◆ WORKING DATA ◆

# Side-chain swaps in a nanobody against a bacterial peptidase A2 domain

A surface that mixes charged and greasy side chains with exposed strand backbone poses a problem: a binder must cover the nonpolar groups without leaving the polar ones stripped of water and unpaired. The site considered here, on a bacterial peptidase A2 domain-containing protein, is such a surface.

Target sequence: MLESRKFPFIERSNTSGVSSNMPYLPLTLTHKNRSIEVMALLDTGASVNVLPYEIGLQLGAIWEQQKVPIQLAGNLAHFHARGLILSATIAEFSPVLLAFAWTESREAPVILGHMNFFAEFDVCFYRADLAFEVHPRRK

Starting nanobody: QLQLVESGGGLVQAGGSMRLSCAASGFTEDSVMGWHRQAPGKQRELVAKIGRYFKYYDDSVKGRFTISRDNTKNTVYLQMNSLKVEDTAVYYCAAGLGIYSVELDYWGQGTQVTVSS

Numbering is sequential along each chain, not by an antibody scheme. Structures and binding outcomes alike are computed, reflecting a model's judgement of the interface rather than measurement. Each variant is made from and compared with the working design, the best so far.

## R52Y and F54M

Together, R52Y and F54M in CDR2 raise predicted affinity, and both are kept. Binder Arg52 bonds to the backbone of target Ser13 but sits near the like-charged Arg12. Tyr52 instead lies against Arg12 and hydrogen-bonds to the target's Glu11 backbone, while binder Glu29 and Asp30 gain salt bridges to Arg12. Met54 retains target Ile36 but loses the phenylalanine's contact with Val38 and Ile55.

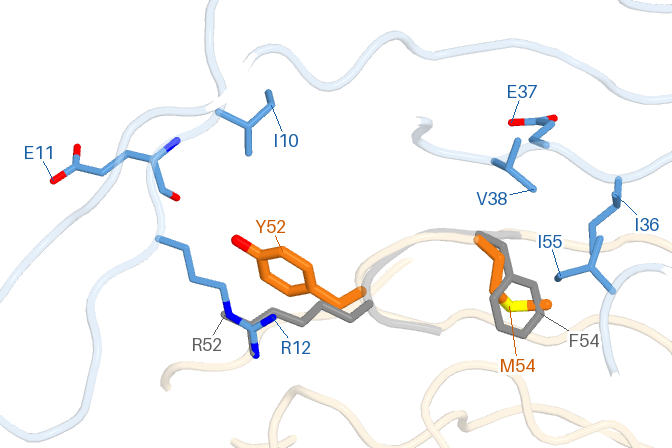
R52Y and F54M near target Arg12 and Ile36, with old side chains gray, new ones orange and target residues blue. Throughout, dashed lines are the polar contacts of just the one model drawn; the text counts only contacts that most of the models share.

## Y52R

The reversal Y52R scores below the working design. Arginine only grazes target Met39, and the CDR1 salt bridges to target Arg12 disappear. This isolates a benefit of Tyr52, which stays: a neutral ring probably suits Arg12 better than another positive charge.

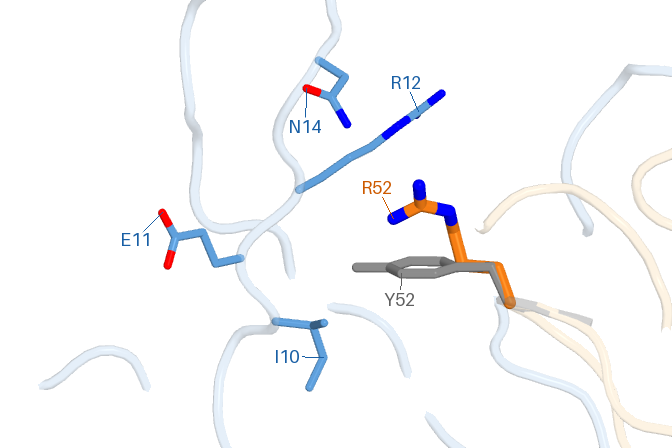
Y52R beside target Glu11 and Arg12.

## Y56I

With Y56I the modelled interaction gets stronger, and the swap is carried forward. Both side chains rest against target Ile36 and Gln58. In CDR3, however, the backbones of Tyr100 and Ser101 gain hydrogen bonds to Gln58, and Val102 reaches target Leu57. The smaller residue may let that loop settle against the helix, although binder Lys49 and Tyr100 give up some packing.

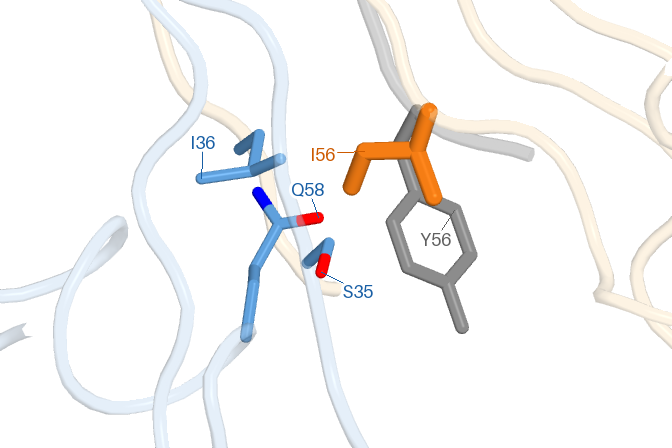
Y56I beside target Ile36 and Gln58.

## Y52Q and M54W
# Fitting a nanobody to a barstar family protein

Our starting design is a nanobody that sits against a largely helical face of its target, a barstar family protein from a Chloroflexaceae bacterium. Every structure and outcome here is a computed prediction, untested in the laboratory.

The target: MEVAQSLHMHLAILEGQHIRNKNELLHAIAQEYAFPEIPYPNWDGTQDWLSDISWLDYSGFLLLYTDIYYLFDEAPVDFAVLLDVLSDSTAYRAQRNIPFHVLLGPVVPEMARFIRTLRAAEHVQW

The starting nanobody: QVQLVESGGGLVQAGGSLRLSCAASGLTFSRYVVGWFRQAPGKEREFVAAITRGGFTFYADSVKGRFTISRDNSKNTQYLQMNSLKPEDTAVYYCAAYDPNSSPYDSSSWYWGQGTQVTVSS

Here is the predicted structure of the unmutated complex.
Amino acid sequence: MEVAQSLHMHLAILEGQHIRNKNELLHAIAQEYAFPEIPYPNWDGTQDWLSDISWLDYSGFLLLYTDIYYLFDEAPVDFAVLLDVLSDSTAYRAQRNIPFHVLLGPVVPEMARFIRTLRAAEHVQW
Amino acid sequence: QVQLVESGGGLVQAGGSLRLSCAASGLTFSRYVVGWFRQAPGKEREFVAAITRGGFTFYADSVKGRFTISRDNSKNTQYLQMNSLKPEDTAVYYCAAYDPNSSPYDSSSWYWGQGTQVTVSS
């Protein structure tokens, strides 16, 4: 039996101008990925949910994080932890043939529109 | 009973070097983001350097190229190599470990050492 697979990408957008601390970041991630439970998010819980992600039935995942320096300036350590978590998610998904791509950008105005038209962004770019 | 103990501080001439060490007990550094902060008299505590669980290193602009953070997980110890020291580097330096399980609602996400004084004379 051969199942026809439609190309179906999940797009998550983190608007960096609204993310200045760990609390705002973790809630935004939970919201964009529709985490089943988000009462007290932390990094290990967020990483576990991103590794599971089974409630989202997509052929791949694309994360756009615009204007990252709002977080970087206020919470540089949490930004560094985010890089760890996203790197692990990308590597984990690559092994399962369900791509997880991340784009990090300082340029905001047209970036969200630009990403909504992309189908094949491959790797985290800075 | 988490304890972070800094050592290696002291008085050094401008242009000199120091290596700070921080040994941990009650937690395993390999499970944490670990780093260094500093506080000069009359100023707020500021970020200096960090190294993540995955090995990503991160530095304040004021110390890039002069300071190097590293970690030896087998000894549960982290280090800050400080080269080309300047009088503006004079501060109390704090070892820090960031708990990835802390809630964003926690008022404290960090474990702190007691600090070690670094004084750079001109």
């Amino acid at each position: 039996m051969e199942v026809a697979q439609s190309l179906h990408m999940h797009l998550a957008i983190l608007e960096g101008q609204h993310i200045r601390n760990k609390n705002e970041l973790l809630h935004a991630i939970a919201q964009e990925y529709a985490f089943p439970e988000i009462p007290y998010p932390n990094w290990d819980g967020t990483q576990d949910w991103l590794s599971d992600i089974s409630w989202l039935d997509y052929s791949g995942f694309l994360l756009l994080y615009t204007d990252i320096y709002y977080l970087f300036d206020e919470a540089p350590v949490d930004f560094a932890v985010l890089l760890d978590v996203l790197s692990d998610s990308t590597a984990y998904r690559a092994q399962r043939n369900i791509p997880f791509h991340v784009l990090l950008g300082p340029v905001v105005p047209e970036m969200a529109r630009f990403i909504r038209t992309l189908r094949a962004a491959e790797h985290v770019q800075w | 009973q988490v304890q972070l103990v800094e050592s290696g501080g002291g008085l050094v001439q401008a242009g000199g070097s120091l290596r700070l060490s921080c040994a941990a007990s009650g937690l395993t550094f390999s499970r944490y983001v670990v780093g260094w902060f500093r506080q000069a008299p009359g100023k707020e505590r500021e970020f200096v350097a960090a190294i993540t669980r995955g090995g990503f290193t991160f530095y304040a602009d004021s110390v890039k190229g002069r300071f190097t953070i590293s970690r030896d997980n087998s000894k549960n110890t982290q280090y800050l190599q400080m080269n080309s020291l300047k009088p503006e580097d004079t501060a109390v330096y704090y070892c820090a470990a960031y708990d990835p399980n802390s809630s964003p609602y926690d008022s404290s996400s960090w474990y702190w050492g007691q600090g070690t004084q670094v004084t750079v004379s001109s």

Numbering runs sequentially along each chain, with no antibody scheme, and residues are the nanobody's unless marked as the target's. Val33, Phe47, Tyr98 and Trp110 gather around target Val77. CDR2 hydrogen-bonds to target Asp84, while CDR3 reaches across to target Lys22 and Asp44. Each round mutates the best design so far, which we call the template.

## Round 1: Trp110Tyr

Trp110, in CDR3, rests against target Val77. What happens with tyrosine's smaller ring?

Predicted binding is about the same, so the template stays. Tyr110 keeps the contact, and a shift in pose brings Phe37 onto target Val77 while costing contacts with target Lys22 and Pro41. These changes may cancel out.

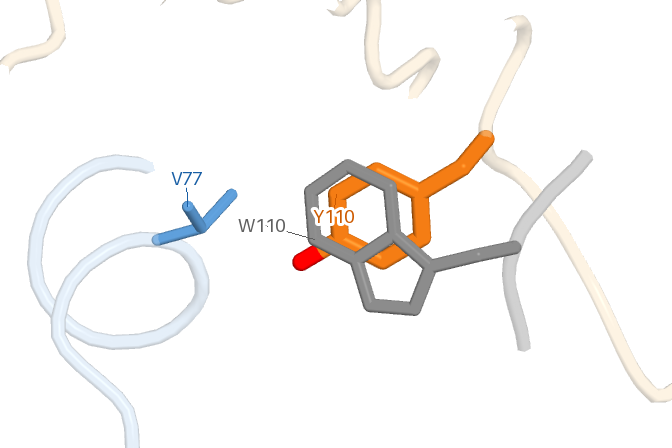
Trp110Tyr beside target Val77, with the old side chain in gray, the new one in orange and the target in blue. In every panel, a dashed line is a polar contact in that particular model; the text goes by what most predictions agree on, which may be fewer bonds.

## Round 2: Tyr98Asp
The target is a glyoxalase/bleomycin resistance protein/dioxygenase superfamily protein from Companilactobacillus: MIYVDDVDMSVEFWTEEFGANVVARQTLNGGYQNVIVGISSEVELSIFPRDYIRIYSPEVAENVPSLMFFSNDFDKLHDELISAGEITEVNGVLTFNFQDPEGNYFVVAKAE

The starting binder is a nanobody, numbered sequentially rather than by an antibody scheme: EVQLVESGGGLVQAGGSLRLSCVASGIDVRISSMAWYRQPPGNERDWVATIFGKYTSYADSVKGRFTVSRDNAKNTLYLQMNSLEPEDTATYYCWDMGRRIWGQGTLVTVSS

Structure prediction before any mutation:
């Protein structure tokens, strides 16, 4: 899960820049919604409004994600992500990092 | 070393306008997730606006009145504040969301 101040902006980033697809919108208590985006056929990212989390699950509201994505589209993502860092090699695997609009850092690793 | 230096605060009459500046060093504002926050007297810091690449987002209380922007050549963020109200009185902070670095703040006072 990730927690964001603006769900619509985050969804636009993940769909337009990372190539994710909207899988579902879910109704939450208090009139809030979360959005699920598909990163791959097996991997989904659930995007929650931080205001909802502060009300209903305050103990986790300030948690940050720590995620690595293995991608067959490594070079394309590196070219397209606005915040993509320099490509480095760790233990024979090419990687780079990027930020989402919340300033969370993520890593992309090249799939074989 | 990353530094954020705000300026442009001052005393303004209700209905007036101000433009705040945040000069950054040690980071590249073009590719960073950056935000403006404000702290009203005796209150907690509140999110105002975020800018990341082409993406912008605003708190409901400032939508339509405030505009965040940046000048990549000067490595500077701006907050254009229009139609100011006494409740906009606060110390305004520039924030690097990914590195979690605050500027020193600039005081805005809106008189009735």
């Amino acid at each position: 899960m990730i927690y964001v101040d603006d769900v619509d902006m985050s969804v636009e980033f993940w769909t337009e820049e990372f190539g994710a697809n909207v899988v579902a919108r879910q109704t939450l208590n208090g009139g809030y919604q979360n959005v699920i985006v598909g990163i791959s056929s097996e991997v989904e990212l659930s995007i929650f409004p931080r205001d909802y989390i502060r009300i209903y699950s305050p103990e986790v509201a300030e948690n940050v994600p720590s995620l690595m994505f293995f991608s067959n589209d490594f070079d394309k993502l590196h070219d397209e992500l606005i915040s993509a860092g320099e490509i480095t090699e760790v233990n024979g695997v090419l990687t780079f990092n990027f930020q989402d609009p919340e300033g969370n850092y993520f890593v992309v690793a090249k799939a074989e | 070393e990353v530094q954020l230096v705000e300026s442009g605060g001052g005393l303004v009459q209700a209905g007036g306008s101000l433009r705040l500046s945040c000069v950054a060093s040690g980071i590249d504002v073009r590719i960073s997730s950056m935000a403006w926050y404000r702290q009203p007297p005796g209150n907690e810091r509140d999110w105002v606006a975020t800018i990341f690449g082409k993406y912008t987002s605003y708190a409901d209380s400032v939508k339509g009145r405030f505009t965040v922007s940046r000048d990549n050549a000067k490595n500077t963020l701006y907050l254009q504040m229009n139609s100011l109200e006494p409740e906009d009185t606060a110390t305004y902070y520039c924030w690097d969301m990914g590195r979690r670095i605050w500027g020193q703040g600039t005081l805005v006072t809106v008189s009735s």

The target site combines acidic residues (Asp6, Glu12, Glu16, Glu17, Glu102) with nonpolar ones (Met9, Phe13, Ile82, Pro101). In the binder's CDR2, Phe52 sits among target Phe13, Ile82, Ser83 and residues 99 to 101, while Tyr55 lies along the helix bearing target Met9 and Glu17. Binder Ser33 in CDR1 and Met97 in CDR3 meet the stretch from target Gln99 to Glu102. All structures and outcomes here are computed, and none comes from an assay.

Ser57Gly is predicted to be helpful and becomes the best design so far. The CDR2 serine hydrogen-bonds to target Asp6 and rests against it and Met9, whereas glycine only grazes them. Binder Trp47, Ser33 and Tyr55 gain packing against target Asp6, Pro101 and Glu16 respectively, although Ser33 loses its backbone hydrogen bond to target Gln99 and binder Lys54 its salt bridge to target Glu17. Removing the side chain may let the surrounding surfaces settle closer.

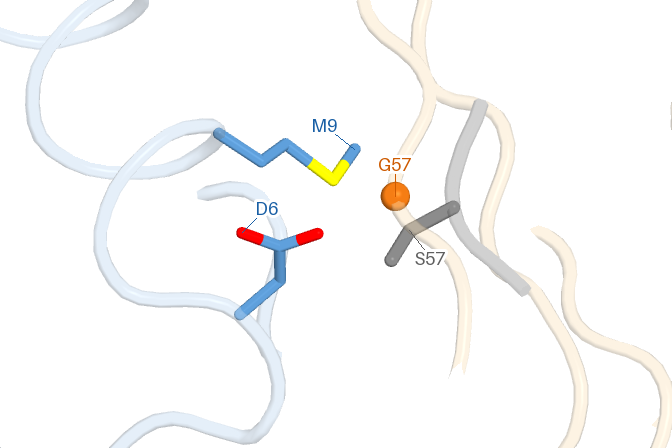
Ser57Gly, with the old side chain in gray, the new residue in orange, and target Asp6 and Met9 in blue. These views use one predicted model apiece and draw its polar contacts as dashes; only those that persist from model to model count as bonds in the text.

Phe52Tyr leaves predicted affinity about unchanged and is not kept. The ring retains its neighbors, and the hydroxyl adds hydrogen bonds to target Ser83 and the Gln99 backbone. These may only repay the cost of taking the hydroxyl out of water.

◆ PROBLEM STATEMENT ◆
Output exactly the span of lines beginning at the first line of the records and ending at the line that holds "Together, R52Y and", inclusive, with no other text.

◆ SOLUTION FOR THIS TASK ◆
# Side-chain swaps in a nanobody against a bacterial peptidase A2 domain

A surface that mixes charged and greasy side chains with exposed strand backbone poses a problem: a binder must cover the nonpolar groups without leaving the polar ones stripped of water and unpaired. The site considered here, on a bacterial peptidase A2 domain-containing protein, is such a surface.

Target sequence: MLESRKFPFIERSNTSGVSSNMPYLPLTLTHKNRSIEVMALLDTGASVNVLPYEIGLQLGAIWEQQKVPIQLAGNLAHFHARGLILSATIAEFSPVLLAFAWTESREAPVILGHMNFFAEFDVCFYRADLAFEVHPRRK

Starting nanobody: QLQLVESGGGLVQAGGSMRLSCAASGFTEDSVMGWHRQAPGKQRELVAKIGRYFKYYDDSVKGRFTISRDNTKNTVYLQMNSLKVEDTAVYYCAAGLGIYSVELDYWGQGTQVTVSS

Numbering is sequential along each chain, not by an antibody scheme. Structures and binding outcomes alike are computed, reflecting a model's judgement of the interface rather than measurement. Each variant is made from and compared with the working design, the best so far.

## R52Y and F54M

Together, R52Y and F54M in CDR2 raise predicted affinity, and both are kept. Binder Arg52 bonds to the backbone of target Ser13 but sits near the like-charged Arg12. Tyr52 instead lies against Arg12 and hydrogen-bonds to the target's Glu11 backbone, while binder Glu29 and Asp30 gain salt bridges to Arg12. Met54 retains target Ile36 but loses the phenylalanine's contact with Val38 and Ile55.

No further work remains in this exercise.